* Data listing:
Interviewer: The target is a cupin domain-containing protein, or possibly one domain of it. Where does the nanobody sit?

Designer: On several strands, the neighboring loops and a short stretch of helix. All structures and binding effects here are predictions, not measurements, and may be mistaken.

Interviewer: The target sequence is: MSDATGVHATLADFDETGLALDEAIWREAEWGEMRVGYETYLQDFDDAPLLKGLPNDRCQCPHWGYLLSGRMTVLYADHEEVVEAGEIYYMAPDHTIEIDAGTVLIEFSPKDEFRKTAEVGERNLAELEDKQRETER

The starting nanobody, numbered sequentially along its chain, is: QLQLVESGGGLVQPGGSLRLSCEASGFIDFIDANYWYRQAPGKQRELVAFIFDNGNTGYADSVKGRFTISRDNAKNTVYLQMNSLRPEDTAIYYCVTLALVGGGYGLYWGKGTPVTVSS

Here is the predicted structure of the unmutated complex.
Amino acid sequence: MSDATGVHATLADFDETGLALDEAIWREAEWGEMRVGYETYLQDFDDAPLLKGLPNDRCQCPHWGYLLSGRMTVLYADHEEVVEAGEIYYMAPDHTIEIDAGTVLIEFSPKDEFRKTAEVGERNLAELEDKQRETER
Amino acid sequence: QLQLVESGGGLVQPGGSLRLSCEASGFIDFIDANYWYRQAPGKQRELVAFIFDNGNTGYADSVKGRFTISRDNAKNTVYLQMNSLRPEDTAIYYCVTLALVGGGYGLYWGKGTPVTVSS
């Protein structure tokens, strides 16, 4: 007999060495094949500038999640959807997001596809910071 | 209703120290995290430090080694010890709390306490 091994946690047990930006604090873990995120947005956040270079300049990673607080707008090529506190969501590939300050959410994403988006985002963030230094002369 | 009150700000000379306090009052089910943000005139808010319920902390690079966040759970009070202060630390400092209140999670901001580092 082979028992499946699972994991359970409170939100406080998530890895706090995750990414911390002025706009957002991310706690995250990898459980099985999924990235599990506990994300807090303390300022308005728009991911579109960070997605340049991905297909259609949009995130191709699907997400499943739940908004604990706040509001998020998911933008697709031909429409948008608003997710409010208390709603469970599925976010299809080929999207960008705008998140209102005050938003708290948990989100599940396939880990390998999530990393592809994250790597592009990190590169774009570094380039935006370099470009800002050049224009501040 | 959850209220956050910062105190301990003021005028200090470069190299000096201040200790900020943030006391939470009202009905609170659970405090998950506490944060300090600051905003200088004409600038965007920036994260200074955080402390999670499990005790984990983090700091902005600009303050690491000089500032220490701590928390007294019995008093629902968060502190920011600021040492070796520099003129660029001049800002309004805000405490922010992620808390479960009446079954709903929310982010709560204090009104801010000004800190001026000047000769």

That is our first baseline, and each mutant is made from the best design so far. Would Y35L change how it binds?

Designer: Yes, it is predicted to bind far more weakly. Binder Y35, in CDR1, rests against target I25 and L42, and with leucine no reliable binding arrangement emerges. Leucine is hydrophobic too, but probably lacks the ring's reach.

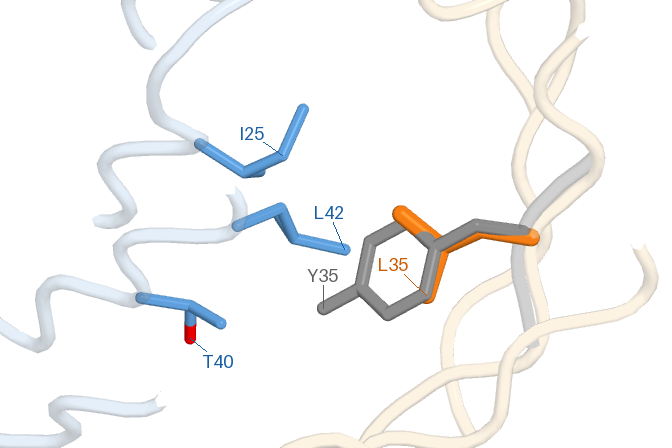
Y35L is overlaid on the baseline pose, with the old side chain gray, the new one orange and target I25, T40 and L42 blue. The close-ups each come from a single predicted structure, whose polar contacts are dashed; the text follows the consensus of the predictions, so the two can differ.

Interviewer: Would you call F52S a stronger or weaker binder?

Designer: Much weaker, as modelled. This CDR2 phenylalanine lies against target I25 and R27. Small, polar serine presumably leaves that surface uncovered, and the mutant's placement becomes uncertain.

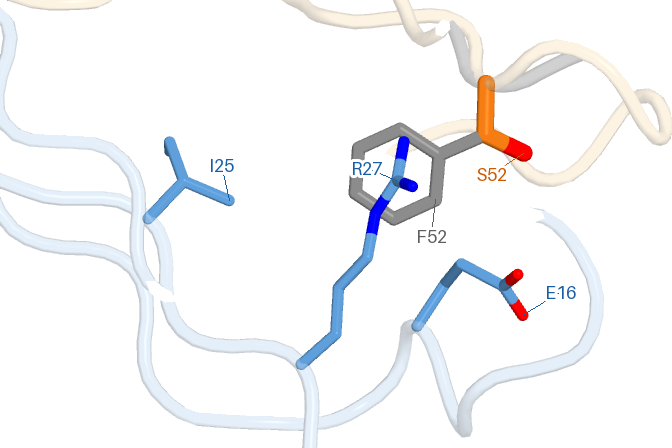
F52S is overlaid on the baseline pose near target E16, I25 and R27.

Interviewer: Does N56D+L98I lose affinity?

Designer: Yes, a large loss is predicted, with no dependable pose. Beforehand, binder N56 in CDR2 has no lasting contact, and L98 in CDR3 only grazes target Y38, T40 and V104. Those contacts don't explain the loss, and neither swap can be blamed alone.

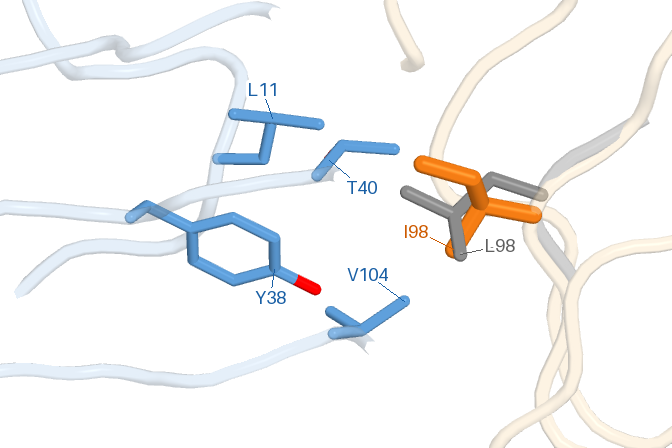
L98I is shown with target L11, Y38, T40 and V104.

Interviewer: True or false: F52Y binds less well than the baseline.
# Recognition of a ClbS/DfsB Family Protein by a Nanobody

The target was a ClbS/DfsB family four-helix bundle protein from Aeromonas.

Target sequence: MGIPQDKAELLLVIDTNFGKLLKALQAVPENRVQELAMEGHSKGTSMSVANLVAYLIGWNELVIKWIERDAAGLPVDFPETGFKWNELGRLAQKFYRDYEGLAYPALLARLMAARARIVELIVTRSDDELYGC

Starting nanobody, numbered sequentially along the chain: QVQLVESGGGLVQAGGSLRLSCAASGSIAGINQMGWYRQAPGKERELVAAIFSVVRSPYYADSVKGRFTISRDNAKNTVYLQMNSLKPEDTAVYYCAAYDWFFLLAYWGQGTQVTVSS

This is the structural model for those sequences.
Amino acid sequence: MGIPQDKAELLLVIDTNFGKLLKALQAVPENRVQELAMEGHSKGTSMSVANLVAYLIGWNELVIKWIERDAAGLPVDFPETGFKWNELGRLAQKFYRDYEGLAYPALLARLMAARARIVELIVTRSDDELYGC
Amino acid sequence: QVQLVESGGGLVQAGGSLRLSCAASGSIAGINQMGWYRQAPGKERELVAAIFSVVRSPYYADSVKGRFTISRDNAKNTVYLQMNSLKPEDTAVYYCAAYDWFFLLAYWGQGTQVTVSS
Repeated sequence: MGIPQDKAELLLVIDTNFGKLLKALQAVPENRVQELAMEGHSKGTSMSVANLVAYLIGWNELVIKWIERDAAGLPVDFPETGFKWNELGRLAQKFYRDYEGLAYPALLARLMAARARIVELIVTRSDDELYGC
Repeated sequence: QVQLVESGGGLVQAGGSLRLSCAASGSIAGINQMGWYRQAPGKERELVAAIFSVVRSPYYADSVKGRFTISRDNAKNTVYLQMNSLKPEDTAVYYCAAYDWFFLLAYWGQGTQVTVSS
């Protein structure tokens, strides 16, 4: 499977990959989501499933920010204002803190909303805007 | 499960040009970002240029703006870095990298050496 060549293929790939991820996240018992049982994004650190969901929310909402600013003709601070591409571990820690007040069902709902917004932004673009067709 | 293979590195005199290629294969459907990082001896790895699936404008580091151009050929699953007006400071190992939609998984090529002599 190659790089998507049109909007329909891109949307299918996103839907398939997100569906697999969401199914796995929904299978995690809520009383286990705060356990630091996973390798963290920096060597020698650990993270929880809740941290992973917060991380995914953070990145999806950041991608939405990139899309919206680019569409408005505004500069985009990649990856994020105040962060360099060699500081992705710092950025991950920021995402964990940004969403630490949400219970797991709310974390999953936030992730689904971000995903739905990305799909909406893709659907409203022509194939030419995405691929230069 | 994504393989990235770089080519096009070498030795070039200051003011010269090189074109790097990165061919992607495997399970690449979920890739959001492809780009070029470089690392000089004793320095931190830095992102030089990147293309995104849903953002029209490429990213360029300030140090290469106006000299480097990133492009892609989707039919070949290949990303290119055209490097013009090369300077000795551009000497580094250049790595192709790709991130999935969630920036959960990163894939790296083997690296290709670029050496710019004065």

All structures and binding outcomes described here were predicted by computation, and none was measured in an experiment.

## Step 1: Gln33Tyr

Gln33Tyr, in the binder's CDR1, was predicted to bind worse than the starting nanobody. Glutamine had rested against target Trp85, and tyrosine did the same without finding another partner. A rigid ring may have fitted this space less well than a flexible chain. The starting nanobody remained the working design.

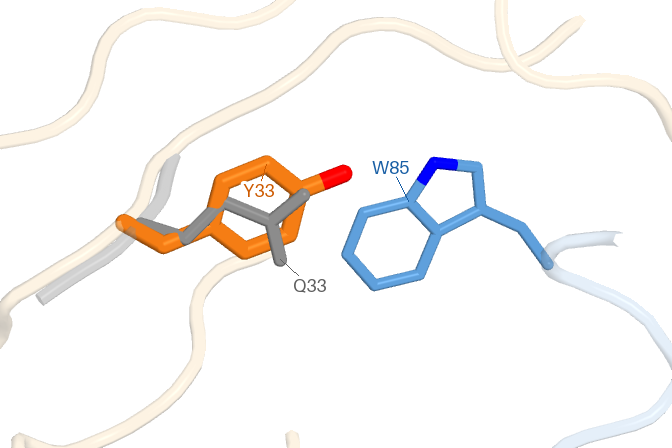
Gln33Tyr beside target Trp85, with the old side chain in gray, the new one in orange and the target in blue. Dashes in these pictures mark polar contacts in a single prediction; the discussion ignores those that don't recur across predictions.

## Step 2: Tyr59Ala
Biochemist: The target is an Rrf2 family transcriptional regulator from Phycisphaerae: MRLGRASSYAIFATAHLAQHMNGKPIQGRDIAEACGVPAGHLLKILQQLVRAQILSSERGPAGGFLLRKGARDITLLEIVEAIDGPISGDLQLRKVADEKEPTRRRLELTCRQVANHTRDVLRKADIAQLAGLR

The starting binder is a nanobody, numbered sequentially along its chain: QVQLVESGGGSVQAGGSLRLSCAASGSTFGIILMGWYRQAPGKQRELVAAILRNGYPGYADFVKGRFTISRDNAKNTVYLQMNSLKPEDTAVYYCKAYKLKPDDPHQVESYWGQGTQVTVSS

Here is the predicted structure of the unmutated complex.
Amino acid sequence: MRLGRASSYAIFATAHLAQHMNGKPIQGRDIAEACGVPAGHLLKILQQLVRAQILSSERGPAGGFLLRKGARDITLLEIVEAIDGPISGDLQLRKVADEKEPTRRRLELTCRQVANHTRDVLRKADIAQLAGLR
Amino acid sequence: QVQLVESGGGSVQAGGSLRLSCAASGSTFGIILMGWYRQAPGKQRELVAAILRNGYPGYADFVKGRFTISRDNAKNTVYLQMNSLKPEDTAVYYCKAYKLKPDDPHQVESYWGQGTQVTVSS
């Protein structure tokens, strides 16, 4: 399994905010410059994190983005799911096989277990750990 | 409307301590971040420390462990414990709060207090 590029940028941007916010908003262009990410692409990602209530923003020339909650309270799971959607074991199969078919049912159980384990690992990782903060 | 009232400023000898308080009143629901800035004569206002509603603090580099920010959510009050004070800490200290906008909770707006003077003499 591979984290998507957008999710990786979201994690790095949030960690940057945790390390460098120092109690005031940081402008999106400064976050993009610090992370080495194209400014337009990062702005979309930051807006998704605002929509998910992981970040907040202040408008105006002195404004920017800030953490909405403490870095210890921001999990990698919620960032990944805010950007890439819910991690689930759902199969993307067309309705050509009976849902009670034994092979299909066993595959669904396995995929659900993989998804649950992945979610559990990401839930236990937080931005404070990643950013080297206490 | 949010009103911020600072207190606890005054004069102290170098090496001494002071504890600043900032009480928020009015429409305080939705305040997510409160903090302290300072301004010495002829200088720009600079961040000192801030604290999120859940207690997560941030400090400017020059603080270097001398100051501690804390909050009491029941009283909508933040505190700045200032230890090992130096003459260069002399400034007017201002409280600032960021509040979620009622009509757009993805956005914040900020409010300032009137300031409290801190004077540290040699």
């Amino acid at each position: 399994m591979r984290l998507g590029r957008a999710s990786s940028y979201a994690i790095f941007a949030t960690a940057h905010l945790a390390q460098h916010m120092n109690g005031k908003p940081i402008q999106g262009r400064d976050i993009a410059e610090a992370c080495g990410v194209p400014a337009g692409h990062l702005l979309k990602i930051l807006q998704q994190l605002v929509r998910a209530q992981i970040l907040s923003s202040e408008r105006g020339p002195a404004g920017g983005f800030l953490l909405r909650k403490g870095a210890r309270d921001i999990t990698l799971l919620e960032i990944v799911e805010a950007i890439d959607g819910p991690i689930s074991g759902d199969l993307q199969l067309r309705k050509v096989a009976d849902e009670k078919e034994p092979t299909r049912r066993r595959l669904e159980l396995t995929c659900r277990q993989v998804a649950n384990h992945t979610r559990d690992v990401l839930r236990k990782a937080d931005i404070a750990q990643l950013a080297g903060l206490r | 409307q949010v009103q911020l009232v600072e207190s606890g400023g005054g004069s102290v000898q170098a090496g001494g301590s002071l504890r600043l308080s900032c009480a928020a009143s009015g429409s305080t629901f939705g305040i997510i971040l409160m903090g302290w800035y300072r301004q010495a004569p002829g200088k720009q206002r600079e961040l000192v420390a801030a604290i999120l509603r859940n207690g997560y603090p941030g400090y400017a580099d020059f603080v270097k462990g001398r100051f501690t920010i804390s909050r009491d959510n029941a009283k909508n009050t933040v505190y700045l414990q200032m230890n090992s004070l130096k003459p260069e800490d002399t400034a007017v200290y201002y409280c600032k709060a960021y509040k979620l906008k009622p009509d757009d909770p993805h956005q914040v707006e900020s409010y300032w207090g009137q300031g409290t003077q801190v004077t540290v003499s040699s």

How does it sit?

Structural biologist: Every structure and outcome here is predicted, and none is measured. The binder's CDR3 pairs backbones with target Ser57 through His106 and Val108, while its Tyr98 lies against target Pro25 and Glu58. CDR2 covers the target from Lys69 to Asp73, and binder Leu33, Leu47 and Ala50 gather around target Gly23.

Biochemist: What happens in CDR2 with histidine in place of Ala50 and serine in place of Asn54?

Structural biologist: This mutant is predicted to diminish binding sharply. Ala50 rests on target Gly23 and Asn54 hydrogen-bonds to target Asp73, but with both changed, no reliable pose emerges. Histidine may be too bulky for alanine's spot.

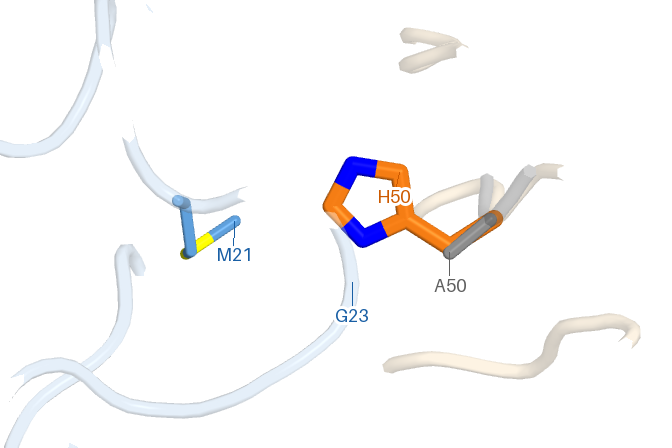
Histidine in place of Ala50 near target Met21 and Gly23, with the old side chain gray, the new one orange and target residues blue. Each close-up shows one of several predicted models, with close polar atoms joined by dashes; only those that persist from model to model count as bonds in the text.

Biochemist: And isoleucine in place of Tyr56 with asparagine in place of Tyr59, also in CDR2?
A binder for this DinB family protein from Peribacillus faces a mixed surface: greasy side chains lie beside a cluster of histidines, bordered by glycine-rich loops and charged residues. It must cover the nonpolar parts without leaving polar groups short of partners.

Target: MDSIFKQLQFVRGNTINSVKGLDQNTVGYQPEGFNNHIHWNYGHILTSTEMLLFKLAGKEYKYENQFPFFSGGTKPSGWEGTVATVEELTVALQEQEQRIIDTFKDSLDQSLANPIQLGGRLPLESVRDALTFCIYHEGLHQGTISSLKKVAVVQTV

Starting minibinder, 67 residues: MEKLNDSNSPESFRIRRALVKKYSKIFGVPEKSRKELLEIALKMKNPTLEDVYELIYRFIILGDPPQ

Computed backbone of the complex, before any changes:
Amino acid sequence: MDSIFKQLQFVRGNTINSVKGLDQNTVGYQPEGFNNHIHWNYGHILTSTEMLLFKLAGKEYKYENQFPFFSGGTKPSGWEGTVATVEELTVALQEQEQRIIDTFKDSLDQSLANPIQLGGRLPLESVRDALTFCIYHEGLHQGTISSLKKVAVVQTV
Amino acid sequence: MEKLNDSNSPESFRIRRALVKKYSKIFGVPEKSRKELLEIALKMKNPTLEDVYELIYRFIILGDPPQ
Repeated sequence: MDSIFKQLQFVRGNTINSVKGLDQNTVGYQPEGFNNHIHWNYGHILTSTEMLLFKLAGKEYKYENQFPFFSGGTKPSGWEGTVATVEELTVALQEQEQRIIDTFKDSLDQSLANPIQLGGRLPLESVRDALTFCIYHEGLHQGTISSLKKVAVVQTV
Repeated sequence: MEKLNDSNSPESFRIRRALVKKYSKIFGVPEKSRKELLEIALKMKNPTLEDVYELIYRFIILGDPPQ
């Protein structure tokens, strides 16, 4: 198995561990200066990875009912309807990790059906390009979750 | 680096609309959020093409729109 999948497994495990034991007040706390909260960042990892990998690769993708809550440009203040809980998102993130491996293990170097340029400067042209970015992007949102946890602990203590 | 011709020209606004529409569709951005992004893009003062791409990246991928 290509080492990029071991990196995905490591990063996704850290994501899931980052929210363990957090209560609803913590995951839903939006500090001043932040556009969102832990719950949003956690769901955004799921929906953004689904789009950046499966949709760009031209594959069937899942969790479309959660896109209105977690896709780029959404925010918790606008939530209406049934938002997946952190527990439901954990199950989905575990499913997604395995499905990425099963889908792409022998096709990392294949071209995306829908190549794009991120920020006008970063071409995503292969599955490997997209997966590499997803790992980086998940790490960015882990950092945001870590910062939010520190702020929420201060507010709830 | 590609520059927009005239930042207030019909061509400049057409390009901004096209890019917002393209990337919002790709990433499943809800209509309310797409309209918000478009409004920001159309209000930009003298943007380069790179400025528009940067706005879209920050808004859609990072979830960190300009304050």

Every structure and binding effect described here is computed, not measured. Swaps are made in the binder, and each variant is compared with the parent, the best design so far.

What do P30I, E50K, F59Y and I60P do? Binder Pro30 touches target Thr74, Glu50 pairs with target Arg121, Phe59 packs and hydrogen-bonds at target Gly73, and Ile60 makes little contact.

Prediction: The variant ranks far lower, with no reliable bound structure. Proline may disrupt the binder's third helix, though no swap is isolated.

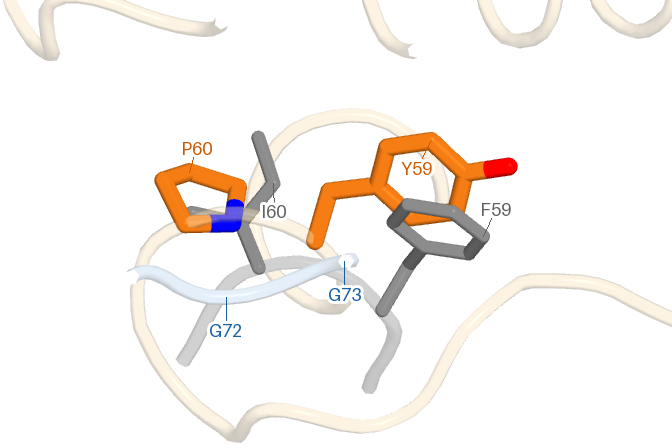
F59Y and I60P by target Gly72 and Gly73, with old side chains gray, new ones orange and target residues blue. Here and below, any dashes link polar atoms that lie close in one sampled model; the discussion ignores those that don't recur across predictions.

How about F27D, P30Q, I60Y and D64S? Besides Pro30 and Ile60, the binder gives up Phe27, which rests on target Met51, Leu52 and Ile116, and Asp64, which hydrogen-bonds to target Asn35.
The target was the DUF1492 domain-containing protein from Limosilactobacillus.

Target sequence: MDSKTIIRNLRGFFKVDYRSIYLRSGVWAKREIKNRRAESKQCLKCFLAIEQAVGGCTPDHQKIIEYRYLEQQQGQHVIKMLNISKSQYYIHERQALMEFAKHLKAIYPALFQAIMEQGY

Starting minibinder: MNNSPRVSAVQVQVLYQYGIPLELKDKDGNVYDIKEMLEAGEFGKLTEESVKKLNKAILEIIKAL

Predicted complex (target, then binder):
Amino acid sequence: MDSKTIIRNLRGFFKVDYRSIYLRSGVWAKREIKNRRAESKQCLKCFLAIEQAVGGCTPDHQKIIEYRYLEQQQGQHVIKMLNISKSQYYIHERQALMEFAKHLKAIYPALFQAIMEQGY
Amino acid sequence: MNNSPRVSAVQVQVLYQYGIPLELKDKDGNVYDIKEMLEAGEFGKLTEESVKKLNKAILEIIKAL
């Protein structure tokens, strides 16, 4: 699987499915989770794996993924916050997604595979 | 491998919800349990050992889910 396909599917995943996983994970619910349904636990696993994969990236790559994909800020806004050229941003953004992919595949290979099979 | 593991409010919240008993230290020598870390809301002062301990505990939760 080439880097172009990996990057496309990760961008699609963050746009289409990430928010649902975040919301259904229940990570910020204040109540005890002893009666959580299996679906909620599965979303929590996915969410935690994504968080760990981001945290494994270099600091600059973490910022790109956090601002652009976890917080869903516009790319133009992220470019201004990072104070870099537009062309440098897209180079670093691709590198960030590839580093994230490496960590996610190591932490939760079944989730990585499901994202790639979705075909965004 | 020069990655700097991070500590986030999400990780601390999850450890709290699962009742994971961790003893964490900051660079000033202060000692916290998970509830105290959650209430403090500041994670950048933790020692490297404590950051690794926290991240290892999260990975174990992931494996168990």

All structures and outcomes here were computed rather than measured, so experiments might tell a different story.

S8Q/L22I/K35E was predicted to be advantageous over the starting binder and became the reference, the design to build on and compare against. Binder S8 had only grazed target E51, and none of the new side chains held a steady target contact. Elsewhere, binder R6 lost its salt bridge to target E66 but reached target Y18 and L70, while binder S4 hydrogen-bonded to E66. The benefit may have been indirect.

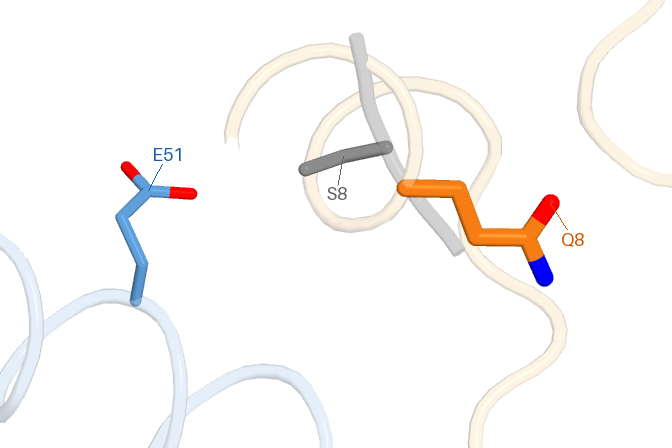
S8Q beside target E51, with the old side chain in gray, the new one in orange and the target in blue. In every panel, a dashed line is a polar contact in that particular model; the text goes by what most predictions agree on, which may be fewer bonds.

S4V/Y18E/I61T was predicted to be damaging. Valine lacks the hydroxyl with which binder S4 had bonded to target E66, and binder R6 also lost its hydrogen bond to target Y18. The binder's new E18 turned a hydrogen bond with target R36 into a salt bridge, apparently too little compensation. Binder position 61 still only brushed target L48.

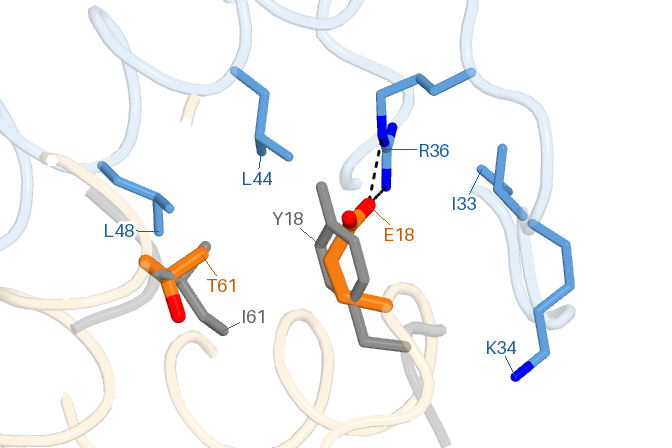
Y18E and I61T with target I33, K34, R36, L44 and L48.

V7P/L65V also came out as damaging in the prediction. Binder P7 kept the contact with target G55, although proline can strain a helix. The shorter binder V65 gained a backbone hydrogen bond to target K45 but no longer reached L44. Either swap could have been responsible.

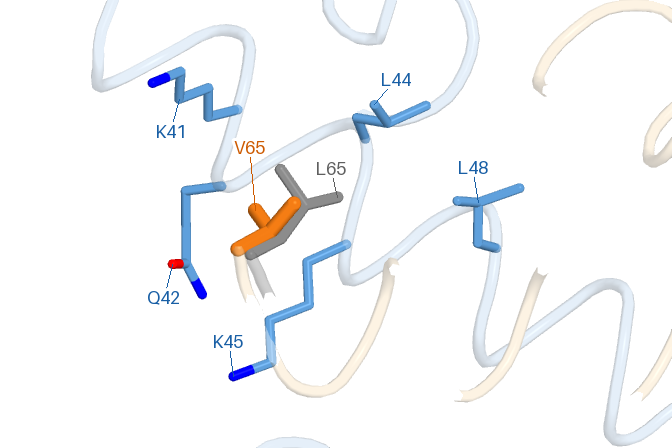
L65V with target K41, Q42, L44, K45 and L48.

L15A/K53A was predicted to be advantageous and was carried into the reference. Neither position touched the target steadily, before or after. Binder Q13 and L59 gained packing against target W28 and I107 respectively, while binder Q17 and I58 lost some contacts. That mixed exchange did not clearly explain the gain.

* Work instructions: Produce verbatim the lines starting at the one with "L65V with target K41, Q42, L44, K45 and L48." and ending at the last line of the material, both ends included. Add no other line.

* Worked solution:
L65V with target K41, Q42, L44, K45 and L48.

L15A/K53A was predicted to be advantageous and was carried into the reference. Neither position touched the target steadily, before or after. Binder Q13 and L59 gained packing against target W28 and I107 respectively, while binder Q17 and I58 lost some contacts. That mixed exchange did not clearly explain the gain.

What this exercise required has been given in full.